The court's most junior justice, John Paul Stevens, wasn't heard from yesterday. But he may have made a comment of sorts last July, when he reduced the number of his clerks from three to two. Most of the justices have four clerks.
More recently, Stevens pointedly said that the court shouldn't waste scarce time and energies writing dissents when it denies petitions for review of decisions by lower courts.
If yesterday's Supreme Court output was a clue, Stevens' advice isn't being taken by most of his eight colleagues.
White, joined by Blackmun, wrote a perfunctory two-page dissent to denial of review in a freight-rate case.
Justice William H. Rehnquist, joined by Justice Lewis F. Powell Jr., wrote an eight-page dissent to the court's refusal to hear two relatively minor school-desegregation cases.
Powell, joined by Blackmun, dissented, in five pages, to his colleagues' refusal to decide a personal-injury case.
Brennan, joined by Justice Thur-good Marshall, wrote a two-page dissent to a denial of review in a search-and-seizure case.

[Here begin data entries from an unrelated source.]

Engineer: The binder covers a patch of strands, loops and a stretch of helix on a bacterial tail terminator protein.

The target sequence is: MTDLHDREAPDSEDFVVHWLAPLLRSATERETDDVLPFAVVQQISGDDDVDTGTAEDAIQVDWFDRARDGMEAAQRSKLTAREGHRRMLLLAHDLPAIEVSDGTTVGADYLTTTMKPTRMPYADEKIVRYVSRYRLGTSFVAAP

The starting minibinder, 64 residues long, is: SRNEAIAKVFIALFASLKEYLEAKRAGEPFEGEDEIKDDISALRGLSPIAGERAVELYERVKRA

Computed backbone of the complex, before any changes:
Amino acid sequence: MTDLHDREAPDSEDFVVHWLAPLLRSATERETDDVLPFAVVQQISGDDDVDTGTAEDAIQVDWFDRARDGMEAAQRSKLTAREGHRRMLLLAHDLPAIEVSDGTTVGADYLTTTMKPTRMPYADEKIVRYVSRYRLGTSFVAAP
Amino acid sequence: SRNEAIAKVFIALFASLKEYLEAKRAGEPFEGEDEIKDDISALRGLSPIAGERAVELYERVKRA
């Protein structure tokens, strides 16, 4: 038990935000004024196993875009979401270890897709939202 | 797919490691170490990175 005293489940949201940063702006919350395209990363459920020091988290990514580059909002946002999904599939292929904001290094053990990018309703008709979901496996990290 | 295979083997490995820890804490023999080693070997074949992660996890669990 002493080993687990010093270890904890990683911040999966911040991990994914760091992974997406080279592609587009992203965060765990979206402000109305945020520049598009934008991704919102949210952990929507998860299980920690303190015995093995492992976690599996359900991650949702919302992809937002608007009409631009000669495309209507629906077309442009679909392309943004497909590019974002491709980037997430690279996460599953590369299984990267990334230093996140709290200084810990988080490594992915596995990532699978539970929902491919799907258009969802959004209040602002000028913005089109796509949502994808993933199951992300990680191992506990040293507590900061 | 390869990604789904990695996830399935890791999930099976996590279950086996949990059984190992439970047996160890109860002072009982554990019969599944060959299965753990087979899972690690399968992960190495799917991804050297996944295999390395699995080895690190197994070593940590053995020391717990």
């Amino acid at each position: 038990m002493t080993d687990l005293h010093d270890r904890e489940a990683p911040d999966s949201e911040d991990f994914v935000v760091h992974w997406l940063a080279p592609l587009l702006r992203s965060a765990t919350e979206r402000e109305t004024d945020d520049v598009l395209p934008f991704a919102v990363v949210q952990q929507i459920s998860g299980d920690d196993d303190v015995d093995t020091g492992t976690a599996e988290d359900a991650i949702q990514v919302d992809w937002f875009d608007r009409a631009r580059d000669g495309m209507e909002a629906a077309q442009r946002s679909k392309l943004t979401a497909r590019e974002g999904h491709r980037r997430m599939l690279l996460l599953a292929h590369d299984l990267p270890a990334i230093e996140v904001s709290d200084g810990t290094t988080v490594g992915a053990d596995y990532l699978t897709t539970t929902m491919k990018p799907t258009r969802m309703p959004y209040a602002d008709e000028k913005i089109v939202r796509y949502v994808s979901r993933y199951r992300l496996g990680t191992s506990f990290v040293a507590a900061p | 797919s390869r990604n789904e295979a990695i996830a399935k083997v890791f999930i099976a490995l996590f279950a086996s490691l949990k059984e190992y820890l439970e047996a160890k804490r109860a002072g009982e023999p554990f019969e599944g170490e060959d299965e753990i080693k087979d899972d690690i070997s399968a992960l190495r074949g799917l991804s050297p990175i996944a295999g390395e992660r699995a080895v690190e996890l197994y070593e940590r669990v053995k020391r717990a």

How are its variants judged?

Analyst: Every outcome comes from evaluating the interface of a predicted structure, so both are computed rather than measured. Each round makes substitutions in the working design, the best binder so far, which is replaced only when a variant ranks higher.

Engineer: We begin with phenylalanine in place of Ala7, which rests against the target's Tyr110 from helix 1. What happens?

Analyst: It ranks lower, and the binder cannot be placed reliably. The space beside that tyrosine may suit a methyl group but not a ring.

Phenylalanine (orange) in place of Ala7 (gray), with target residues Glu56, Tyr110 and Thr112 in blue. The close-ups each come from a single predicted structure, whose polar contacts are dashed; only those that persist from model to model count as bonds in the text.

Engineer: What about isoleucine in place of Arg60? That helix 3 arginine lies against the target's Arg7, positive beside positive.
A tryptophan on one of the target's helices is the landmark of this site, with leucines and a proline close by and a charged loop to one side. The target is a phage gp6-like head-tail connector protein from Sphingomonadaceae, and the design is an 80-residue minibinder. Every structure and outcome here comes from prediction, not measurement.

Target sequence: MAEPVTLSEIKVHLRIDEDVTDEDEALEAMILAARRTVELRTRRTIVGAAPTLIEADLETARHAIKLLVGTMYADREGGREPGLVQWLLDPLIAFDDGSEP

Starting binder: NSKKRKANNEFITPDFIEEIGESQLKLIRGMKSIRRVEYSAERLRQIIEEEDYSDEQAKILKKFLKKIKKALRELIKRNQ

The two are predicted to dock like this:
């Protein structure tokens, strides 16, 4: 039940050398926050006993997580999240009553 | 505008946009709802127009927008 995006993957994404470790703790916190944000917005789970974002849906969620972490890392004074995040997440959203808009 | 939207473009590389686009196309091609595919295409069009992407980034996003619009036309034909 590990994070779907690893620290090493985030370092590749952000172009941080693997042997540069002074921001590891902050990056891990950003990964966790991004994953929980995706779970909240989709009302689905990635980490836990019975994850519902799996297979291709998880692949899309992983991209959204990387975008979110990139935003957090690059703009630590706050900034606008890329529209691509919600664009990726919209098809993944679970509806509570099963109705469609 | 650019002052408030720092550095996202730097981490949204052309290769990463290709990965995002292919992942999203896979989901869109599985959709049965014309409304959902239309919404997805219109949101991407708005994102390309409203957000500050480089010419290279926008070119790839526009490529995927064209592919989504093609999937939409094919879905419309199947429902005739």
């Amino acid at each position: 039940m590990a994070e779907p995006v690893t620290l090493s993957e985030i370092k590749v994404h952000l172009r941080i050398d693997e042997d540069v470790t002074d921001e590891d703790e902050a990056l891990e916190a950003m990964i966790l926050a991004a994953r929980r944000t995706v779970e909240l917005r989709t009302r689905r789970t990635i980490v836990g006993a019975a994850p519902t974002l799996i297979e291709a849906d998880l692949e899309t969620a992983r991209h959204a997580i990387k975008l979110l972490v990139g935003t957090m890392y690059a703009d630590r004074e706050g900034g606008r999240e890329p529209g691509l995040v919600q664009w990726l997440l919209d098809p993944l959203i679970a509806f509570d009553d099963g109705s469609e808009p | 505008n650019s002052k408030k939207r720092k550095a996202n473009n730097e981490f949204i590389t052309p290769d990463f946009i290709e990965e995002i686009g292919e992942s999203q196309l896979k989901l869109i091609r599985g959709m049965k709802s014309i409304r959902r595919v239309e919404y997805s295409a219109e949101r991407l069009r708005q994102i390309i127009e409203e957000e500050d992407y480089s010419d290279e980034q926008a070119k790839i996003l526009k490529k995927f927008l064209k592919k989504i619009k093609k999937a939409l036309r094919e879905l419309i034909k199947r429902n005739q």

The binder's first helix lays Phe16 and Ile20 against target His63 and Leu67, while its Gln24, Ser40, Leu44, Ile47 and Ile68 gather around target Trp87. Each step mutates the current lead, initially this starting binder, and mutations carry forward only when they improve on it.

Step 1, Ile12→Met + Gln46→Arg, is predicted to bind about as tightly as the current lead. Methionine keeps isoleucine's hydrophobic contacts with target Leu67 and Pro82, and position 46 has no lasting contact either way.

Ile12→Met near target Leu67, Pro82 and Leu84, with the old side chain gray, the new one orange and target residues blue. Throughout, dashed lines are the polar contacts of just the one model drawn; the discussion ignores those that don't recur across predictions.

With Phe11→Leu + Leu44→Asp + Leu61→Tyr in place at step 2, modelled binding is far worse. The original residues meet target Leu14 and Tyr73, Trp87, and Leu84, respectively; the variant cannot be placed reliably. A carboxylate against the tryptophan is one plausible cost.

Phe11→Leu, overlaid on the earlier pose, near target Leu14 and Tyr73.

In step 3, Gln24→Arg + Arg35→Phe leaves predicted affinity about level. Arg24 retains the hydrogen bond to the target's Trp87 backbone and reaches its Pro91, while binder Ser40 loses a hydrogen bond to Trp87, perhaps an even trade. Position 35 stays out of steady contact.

White, using his two-page freight-case dissent as a vehicle, wrote a nine-page essay on a proposed national court of appeals. A bill for such a court, he noted pointedly in his final sentence, "did not proceed beyond the hearing stage."
The gist of White's argument, bolstered by a brief description of two dozen meritorious cases that fell by the wayside at the start of the term in October, was this:
Forty years ago, the court was able to give full consideration to all the cases that deserved it. But then the number of new filings on the court docket was fewer than 1,000. It is about 4,000 today.
During the 24 years ending in 1970, the court annually decided an average of 101 cases a year with full opinions. Since then the court's average has climbed to 170 -- a total "we cannot hope substantially to exceed..."
Even by 1972, a study group headed by Havard Law professor Paul Freund said, the court's "staggering" workload was "incompatible with the appropriate fulfillment of its historic and essential functions."
Burger, in a seven-page supporting statement, said that Justices Blackmun, Powell and Rehnquist all share White's views "on the need for some relief if this court is to achieve and maintain the optinum level of quality in its work." And, he said, Justice Potter Stewart has said it is "likely that the day would come when a new court would be needed."